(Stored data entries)
⁂

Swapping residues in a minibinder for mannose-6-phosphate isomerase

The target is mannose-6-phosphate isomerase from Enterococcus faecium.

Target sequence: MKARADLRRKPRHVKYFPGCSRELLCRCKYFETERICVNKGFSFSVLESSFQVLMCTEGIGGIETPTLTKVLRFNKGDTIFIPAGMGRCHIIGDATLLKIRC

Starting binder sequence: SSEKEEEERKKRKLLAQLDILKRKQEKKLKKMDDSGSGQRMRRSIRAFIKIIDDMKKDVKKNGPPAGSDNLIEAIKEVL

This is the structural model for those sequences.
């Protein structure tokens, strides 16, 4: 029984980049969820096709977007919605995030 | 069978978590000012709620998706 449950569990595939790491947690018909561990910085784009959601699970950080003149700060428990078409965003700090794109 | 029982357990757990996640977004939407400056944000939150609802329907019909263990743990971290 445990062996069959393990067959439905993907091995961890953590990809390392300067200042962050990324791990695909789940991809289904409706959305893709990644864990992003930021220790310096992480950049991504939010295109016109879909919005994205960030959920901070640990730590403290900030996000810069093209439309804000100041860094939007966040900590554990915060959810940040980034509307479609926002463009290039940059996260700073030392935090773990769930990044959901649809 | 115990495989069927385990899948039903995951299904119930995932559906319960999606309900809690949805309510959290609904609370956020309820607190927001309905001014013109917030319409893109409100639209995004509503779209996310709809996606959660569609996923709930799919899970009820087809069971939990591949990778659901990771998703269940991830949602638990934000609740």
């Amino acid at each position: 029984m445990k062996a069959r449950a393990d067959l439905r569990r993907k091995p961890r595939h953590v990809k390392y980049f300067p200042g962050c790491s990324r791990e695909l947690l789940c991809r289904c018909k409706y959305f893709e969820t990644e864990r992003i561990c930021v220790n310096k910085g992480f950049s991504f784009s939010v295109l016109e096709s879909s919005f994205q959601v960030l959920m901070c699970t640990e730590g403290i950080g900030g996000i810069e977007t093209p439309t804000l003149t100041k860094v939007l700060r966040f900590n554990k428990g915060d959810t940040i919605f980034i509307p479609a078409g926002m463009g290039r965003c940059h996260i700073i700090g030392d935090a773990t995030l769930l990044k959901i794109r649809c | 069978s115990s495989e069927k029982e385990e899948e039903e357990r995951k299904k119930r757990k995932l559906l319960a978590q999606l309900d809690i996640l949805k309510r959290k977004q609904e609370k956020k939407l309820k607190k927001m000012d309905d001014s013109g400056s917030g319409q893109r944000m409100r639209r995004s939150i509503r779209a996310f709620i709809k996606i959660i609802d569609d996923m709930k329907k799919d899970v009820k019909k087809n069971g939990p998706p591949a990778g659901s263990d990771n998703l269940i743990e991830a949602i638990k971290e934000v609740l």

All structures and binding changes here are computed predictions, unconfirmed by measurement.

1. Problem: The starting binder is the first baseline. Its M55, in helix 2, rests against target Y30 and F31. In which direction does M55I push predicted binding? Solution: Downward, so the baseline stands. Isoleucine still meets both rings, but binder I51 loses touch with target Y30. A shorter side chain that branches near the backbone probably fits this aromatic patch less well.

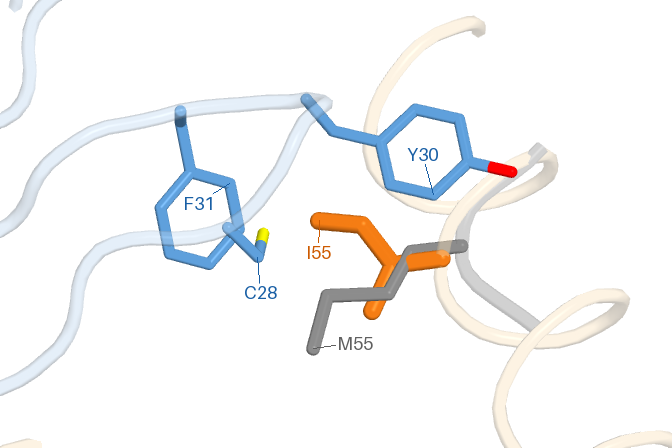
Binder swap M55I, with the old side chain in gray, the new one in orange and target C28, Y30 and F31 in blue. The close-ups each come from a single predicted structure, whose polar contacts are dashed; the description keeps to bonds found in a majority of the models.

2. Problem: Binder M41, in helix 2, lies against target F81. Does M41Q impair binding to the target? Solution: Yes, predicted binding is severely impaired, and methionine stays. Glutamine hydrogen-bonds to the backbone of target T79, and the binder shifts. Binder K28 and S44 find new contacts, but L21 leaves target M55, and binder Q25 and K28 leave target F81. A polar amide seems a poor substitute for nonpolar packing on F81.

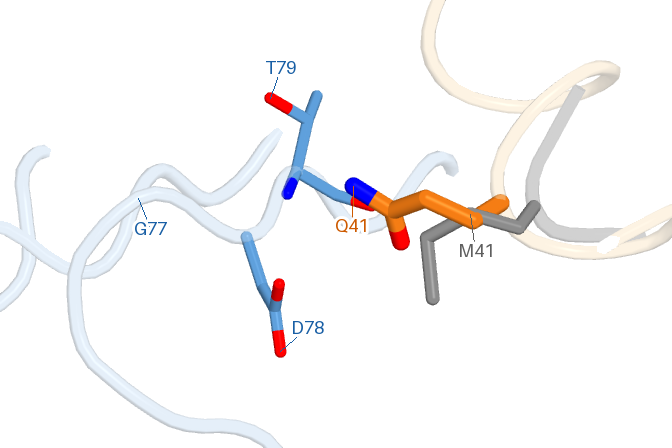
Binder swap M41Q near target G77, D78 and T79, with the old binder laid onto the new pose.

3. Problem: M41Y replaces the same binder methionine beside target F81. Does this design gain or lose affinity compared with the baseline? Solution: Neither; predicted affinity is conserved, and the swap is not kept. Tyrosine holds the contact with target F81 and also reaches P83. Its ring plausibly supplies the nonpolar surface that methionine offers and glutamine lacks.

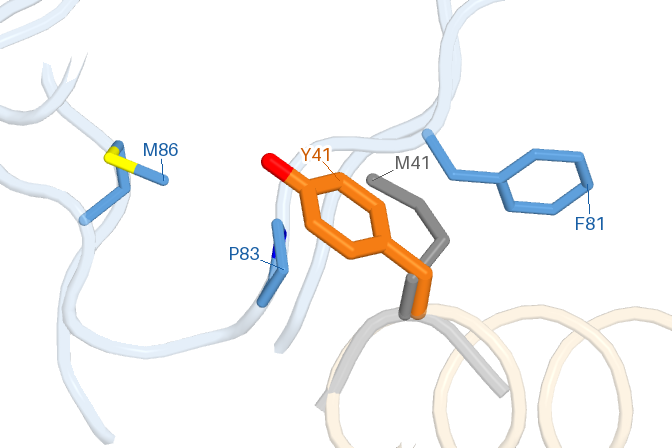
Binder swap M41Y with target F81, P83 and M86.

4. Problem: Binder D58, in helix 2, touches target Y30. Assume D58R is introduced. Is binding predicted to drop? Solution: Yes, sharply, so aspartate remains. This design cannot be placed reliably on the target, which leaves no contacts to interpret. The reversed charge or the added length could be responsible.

⁂

▶ Directions: Each entry above must be duplicated precisely; none of the pictures may be included.

▶ Result of the task:
Swapping residues in a minibinder for mannose-6-phosphate isomerase

The target is mannose-6-phosphate isomerase from Enterococcus faecium.

Target sequence: MKARADLRRKPRHVKYFPGCSRELLCRCKYFETERICVNKGFSFSVLESSFQVLMCTEGIGGIETPTLTKVLRFNKGDTIFIPAGMGRCHIIGDATLLKIRC

Starting binder sequence: SSEKEEEERKKRKLLAQLDILKRKQEKKLKKMDDSGSGQRMRRSIRAFIKIIDDMKKDVKKNGPPAGSDNLIEAIKEVL

This is the structural model for those sequences.
């Protein structure tokens, strides 16, 4: 029984980049969820096709977007919605995030 | 069978978590000012709620998706 449950569990595939790491947690018909561990910085784009959601699970950080003149700060428990078409965003700090794109 | 029982357990757990996640977004939407400056944000939150609802329907019909263990743990971290 445990062996069959393990067959439905993907091995961890953590990809390392300067200042962050990324791990695909789940991809289904409706959305893709990644864990992003930021220790310096992480950049991504939010295109016109879909919005994205960030959920901070640990730590403290900030996000810069093209439309804000100041860094939007966040900590554990915060959810940040980034509307479609926002463009290039940059996260700073030392935090773990769930990044959901649809 | 115990495989069927385990899948039903995951299904119930995932559906319960999606309900809690949805309510959290609904609370956020309820607190927001309905001014013109917030319409893109409100639209995004509503779209996310709809996606959660569609996923709930799919899970009820087809069971939990591949990778659901990771998703269940991830949602638990934000609740």
């Amino acid at each position: 029984m445990k062996a069959r449950a393990d067959l439905r569990r993907k091995p961890r595939h953590v990809k390392y980049f300067p200042g962050c790491s990324r791990e695909l947690l789940c991809r289904c018909k409706y959305f893709e969820t990644e864990r992003i561990c930021v220790n310096k910085g992480f950049s991504f784009s939010v295109l016109e096709s879909s919005f994205q959601v960030l959920m901070c699970t640990e730590g403290i950080g900030g996000i810069e977007t093209p439309t804000l003149t100041k860094v939007l700060r966040f900590n554990k428990g915060d959810t940040i919605f980034i509307p479609a078409g926002m463009g290039r965003c940059h996260i700073i700090g030392d935090a773990t995030l769930l990044k959901i794109r649809c | 069978s115990s495989e069927k029982e385990e899948e039903e357990r995951k299904k119930r757990k995932l559906l319960a978590q999606l309900d809690i996640l949805k309510r959290k977004q609904e609370k956020k939407l309820k607190k927001m000012d309905d001014s013109g400056s917030g319409q893109r944000m409100r639209r995004s939150i509503r779209a996310f709620i709809k996606i959660i609802d569609d996923m709930k329907k799919d899970v009820k019909k087809n069971g939990p998706p591949a990778g659901s263990d990771n998703l269940i743990e991830a949602i638990k971290e934000v609740l």

All structures and binding changes here are computed predictions, unconfirmed by measurement.

1. Problem: The starting binder is the first baseline. Its M55, in helix 2, rests against target Y30 and F31. In which direction does M55I push predicted binding? Solution: Downward, so the baseline stands. Isoleucine still meets both rings, but binder I51 loses touch with target Y30. A shorter side chain that branches near the backbone probably fits this aromatic patch less well.

Binder swap M55I, with the old side chain in gray, the new one in orange and target C28, Y30 and F31 in blue. The close-ups each come from a single predicted structure, whose polar contacts are dashed; the description keeps to bonds found in a majority of the models.

2. Problem: Binder M41, in helix 2, lies against target F81. Does M41Q impair binding to the target? Solution: Yes, predicted binding is severely impaired, and methionine stays. Glutamine hydrogen-bonds to the backbone of target T79, and the binder shifts. Binder K28 and S44 find new contacts, but L21 leaves target M55, and binder Q25 and K28 leave target F81. A polar amide seems a poor substitute for nonpolar packing on F81.

Binder swap M41Q near target G77, D78 and T79, with the old binder laid onto the new pose.

3. Problem: M41Y replaces the same binder methionine beside target F81. Does this design gain or lose affinity compared with the baseline? Solution: Neither; predicted affinity is conserved, and the swap is not kept. Tyrosine holds the contact with target F81 and also reaches P83. Its ring plausibly supplies the nonpolar surface that methionine offers and glutamine lacks.

Binder swap M41Y with target F81, P83 and M86.

4. Problem: Binder D58, in helix 2, touches target Y30. Assume D58R is introduced. Is binding predicted to drop? Solution: Yes, sharply, so aspartate remains. This design cannot be placed reliably on the target, which leaves no contacts to interpret. The reversed charge or the added length could be responsible.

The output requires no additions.